_PROBLEM DETAILS_.
Without the pictures, write out all the lines below exactly as they appear.

Stored records
>>>>

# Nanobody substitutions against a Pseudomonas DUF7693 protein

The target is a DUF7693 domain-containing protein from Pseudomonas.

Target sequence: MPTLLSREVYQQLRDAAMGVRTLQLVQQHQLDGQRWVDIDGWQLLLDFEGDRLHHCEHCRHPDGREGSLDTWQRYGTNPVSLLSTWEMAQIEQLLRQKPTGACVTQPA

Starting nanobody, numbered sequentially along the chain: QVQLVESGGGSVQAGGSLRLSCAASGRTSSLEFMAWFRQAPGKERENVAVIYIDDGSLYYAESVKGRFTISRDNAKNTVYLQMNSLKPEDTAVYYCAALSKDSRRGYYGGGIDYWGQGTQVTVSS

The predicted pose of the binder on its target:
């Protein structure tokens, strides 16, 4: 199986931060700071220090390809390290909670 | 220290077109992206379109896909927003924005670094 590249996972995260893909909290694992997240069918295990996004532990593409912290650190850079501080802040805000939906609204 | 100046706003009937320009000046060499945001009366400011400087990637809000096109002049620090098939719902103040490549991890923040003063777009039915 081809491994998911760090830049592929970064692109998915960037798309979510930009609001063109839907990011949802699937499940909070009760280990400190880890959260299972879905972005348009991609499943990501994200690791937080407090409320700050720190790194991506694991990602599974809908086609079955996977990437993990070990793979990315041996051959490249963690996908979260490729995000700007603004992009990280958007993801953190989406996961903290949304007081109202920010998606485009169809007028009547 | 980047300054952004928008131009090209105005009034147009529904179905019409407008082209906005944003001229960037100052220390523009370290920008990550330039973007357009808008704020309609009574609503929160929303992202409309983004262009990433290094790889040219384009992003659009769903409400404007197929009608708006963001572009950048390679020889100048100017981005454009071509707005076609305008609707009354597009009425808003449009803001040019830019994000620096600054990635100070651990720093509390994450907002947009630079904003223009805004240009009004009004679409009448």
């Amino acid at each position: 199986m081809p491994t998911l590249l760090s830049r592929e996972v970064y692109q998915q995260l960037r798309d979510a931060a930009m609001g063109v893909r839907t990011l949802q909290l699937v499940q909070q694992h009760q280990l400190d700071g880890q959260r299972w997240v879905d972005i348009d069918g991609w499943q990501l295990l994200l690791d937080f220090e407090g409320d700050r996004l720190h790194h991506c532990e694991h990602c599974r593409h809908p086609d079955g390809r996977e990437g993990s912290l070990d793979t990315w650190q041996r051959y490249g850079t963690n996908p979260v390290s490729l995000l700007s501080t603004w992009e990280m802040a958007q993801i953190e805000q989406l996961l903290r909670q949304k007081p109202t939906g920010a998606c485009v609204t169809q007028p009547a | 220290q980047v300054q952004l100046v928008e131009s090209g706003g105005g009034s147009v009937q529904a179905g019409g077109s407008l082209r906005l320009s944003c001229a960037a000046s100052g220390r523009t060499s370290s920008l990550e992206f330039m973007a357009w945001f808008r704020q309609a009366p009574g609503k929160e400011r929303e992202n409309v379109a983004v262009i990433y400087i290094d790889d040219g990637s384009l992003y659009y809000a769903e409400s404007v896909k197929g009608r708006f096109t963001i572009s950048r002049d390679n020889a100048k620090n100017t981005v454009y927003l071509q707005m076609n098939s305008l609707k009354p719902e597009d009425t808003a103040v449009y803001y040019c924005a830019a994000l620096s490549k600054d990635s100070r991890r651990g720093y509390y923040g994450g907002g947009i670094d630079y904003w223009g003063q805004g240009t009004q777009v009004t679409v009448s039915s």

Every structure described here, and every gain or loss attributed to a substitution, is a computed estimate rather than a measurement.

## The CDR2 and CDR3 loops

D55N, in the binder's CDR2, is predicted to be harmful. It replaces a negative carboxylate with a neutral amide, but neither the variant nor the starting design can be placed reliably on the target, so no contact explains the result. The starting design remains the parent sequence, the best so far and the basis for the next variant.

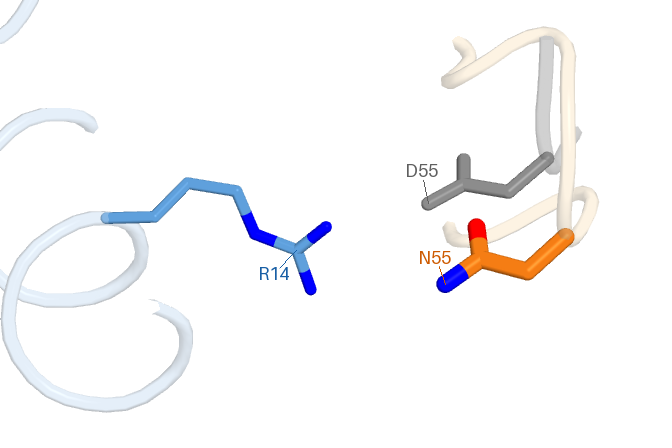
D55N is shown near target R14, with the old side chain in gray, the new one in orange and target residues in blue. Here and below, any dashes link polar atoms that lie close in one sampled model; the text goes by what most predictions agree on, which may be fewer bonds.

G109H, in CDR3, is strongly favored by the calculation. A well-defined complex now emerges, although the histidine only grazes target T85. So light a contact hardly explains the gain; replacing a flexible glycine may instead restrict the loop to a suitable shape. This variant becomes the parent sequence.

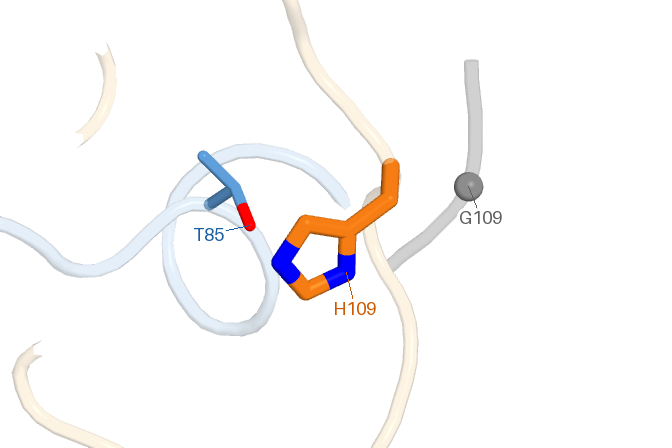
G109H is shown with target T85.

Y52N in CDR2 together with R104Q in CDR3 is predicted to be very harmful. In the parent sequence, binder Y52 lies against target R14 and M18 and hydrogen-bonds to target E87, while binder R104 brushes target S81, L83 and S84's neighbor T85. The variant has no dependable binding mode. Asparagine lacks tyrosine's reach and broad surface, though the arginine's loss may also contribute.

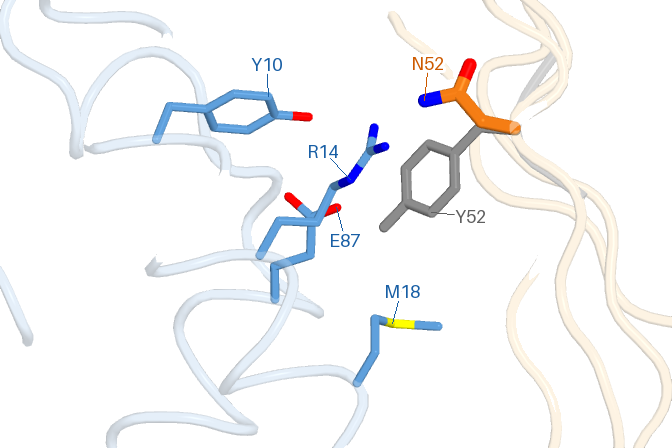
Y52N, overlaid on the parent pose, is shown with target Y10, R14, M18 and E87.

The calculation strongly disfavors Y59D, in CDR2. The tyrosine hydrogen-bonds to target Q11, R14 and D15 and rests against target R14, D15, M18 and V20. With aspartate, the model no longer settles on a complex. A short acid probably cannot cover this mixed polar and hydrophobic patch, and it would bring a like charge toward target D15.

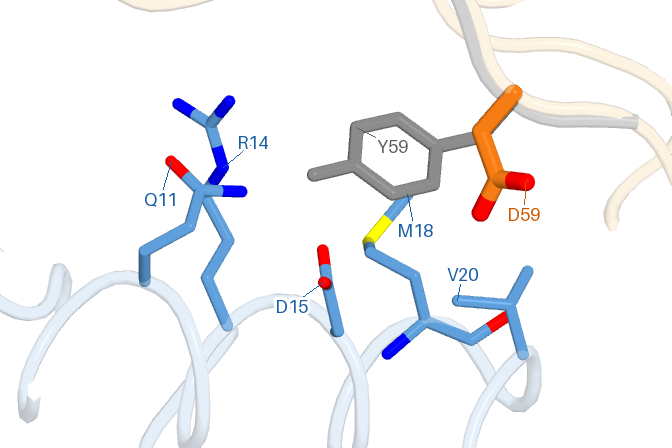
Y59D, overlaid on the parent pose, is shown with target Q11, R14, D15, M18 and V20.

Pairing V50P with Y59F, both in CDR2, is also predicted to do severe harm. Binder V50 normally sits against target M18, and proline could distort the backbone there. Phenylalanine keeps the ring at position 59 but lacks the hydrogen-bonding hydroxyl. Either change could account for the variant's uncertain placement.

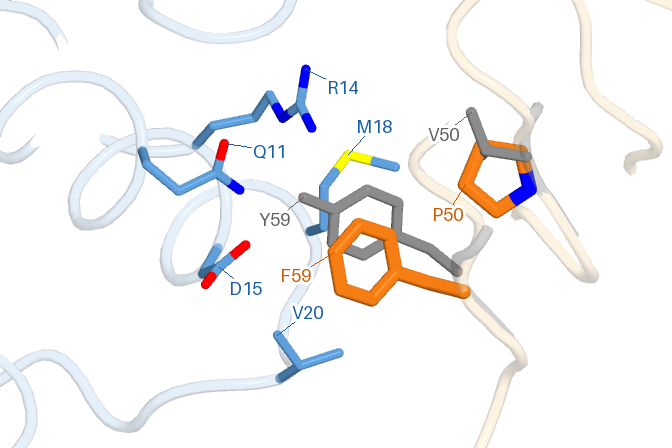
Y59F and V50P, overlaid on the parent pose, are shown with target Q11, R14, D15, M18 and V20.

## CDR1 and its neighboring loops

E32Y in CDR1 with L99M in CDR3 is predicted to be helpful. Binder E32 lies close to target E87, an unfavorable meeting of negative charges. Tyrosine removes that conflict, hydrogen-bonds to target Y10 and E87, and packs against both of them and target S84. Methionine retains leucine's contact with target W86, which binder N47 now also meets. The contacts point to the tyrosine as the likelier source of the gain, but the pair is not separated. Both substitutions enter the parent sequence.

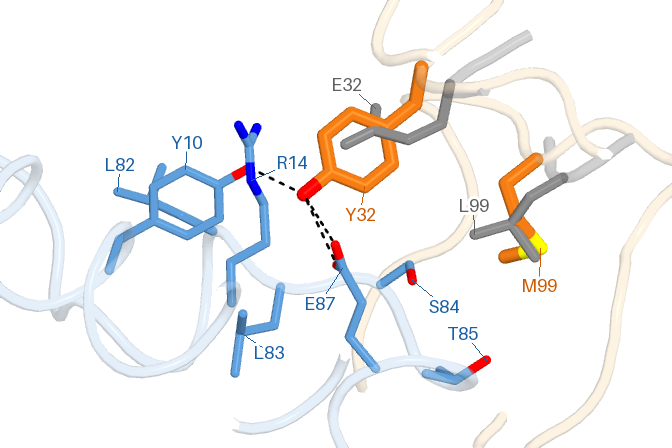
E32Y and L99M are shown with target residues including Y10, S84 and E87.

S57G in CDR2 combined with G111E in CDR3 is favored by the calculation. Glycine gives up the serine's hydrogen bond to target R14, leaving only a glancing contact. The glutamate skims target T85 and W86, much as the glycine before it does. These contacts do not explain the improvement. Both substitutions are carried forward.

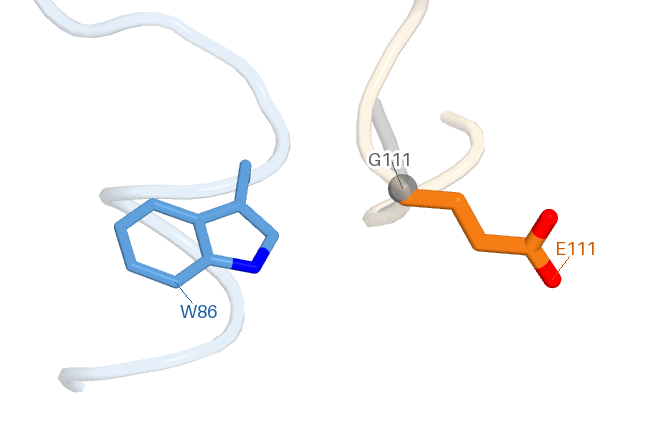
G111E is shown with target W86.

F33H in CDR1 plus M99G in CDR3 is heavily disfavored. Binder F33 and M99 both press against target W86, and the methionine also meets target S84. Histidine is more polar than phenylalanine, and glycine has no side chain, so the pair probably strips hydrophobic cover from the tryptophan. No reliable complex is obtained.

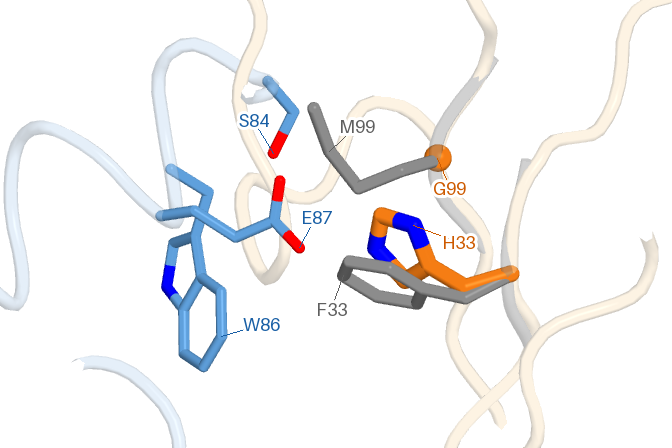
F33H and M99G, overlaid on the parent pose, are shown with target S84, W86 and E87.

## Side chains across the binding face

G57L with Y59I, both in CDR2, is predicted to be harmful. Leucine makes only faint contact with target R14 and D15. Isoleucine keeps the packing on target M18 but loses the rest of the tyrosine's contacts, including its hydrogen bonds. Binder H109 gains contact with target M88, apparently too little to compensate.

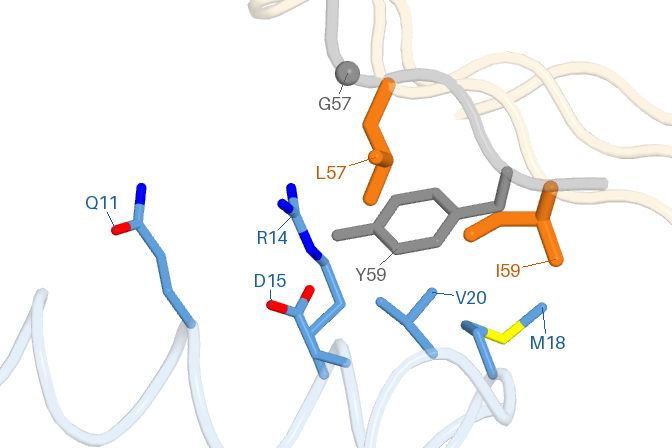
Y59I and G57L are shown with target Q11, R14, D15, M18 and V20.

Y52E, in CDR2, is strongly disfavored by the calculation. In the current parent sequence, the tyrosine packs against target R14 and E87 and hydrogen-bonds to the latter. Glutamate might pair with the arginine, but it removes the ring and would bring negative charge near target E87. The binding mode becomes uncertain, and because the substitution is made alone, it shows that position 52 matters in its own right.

<<<<

_REPLY TO THE EXERCISE_.
# Nanobody substitutions against a Pseudomonas DUF7693 protein

The target is a DUF7693 domain-containing protein from Pseudomonas.

Target sequence: MPTLLSREVYQQLRDAAMGVRTLQLVQQHQLDGQRWVDIDGWQLLLDFEGDRLHHCEHCRHPDGREGSLDTWQRYGTNPVSLLSTWEMAQIEQLLRQKPTGACVTQPA

Starting nanobody, numbered sequentially along the chain: QVQLVESGGGSVQAGGSLRLSCAASGRTSSLEFMAWFRQAPGKERENVAVIYIDDGSLYYAESVKGRFTISRDNAKNTVYLQMNSLKPEDTAVYYCAALSKDSRRGYYGGGIDYWGQGTQVTVSS

The predicted pose of the binder on its target:
């Protein structure tokens, strides 16, 4: 199986931060700071220090390809390290909670 | 220290077109992206379109896909927003924005670094 590249996972995260893909909290694992997240069918295990996004532990593409912290650190850079501080802040805000939906609204 | 100046706003009937320009000046060499945001009366400011400087990637809000096109002049620090098939719902103040490549991890923040003063777009039915 081809491994998911760090830049592929970064692109998915960037798309979510930009609001063109839907990011949802699937499940909070009760280990400190880890959260299972879905972005348009991609499943990501994200690791937080407090409320700050720190790194991506694991990602599974809908086609079955996977990437993990070990793979990315041996051959490249963690996908979260490729995000700007603004992009990280958007993801953190989406996961903290949304007081109202920010998606485009169809007028009547 | 980047300054952004928008131009090209105005009034147009529904179905019409407008082209906005944003001229960037100052220390523009370290920008990550330039973007357009808008704020309609009574609503929160929303992202409309983004262009990433290094790889040219384009992003659009769903409400404007197929009608708006963001572009950048390679020889100048100017981005454009071509707005076609305008609707009354597009009425808003449009803001040019830019994000620096600054990635100070651990720093509390994450907002947009630079904003223009805004240009009004009004679409009448």
């Amino acid at each position: 199986m081809p491994t998911l590249l760090s830049r592929e996972v970064y692109q998915q995260l960037r798309d979510a931060a930009m609001g063109v893909r839907t990011l949802q909290l699937v499940q909070q694992h009760q280990l400190d700071g880890q959260r299972w997240v879905d972005i348009d069918g991609w499943q990501l295990l994200l690791d937080f220090e407090g409320d700050r996004l720190h790194h991506c532990e694991h990602c599974r593409h809908p086609d079955g390809r996977e990437g993990s912290l070990d793979t990315w650190q041996r051959y490249g850079t963690n996908p979260v390290s490729l995000l700007s501080t603004w992009e990280m802040a958007q993801i953190e805000q989406l996961l903290r909670q949304k007081p109202t939906g920010a998606c485009v609204t169809q007028p009547a | 220290q980047v300054q952004l100046v928008e131009s090209g706003g105005g009034s147009v009937q529904a179905g019409g077109s407008l082209r906005l320009s944003c001229a960037a000046s100052g220390r523009t060499s370290s920008l990550e992206f330039m973007a357009w945001f808008r704020q309609a009366p009574g609503k929160e400011r929303e992202n409309v379109a983004v262009i990433y400087i290094d790889d040219g990637s384009l992003y659009y809000a769903e409400s404007v896909k197929g009608r708006f096109t963001i572009s950048r002049d390679n020889a100048k620090n100017t981005v454009y927003l071509q707005m076609n098939s305008l609707k009354p719902e597009d009425t808003a103040v449009y803001y040019c924005a830019a994000l620096s490549k600054d990635s100070r991890r651990g720093y509390y923040g994450g907002g947009i670094d630079y904003w223009g003063q805004g240009t009004q777009v009004t679409v009448s039915s």

Every structure described here, and every gain or loss attributed to a substitution, is a computed estimate rather than a measurement.

## The CDR2 and CDR3 loops

D55N, in the binder's CDR2, is predicted to be harmful. It replaces a negative carboxylate with a neutral amide, but neither the variant nor the starting design can be placed reliably on the target, so no contact explains the result. The starting design remains the parent sequence, the best so far and the basis for the next variant.

D55N is shown near target R14, with the old side chain in gray, the new one in orange and target residues in blue. Here and below, any dashes link polar atoms that lie close in one sampled model; the text goes by what most predictions agree on, which may be fewer bonds.

G109H, in CDR3, is strongly favored by the calculation. A well-defined complex now emerges, although the histidine only grazes target T85. So light a contact hardly explains the gain; replacing a flexible glycine may instead restrict the loop to a suitable shape. This variant becomes the parent sequence.

G109H is shown with target T85.

Y52N in CDR2 together with R104Q in CDR3 is predicted to be very harmful. In the parent sequence, binder Y52 lies against target R14 and M18 and hydrogen-bonds to target E87, while binder R104 brushes target S81, L83 and S84's neighbor T85. The variant has no dependable binding mode. Asparagine lacks tyrosine's reach and broad surface, though the arginine's loss may also contribute.

Y52N, overlaid on the parent pose, is shown with target Y10, R14, M18 and E87.

The calculation strongly disfavors Y59D, in CDR2. The tyrosine hydrogen-bonds to target Q11, R14 and D15 and rests against target R14, D15, M18 and V20. With aspartate, the model no longer settles on a complex. A short acid probably cannot cover this mixed polar and hydrophobic patch, and it would bring a like charge toward target D15.

Y59D, overlaid on the parent pose, is shown with target Q11, R14, D15, M18 and V20.

Pairing V50P with Y59F, both in CDR2, is also predicted to do severe harm. Binder V50 normally sits against target M18, and proline could distort the backbone there. Phenylalanine keeps the ring at position 59 but lacks the hydrogen-bonding hydroxyl. Either change could account for the variant's uncertain placement.

Y59F and V50P, overlaid on the parent pose, are shown with target Q11, R14, D15, M18 and V20.

## CDR1 and its neighboring loops

E32Y in CDR1 with L99M in CDR3 is predicted to be helpful. Binder E32 lies close to target E87, an unfavorable meeting of negative charges. Tyrosine removes that conflict, hydrogen-bonds to target Y10 and E87, and packs against both of them and target S84. Methionine retains leucine's contact with target W86, which binder N47 now also meets. The contacts point to the tyrosine as the likelier source of the gain, but the pair is not separated. Both substitutions enter the parent sequence.

E32Y and L99M are shown with target residues including Y10, S84 and E87.

S57G in CDR2 combined with G111E in CDR3 is favored by the calculation. Glycine gives up the serine's hydrogen bond to target R14, leaving only a glancing contact. The glutamate skims target T85 and W86, much as the glycine before it does. These contacts do not explain the improvement. Both substitutions are carried forward.

G111E is shown with target W86.

F33H in CDR1 plus M99G in CDR3 is heavily disfavored. Binder F33 and M99 both press against target W86, and the methionine also meets target S84. Histidine is more polar than phenylalanine, and glycine has no side chain, so the pair probably strips hydrophobic cover from the tryptophan. No reliable complex is obtained.

F33H and M99G, overlaid on the parent pose, are shown with target S84, W86 and E87.

## Side chains across the binding face

G57L with Y59I, both in CDR2, is predicted to be harmful. Leucine makes only faint contact with target R14 and D15. Isoleucine keeps the packing on target M18 but loses the rest of the tyrosine's contacts, including its hydrogen bonds. Binder H109 gains contact with target M88, apparently too little to compensate.

Y59I and G57L are shown with target Q11, R14, D15, M18 and V20.

Y52E, in CDR2, is strongly disfavored by the calculation. In the current parent sequence, the tyrosine packs against target R14 and E87 and hydrogen-bonds to the latter. Glutamate might pair with the arginine, but it removes the ring and would bring negative charge near target E87. The binding mode becomes uncertain, and because the substitution is made alone, it shows that position 52 matters in its own right.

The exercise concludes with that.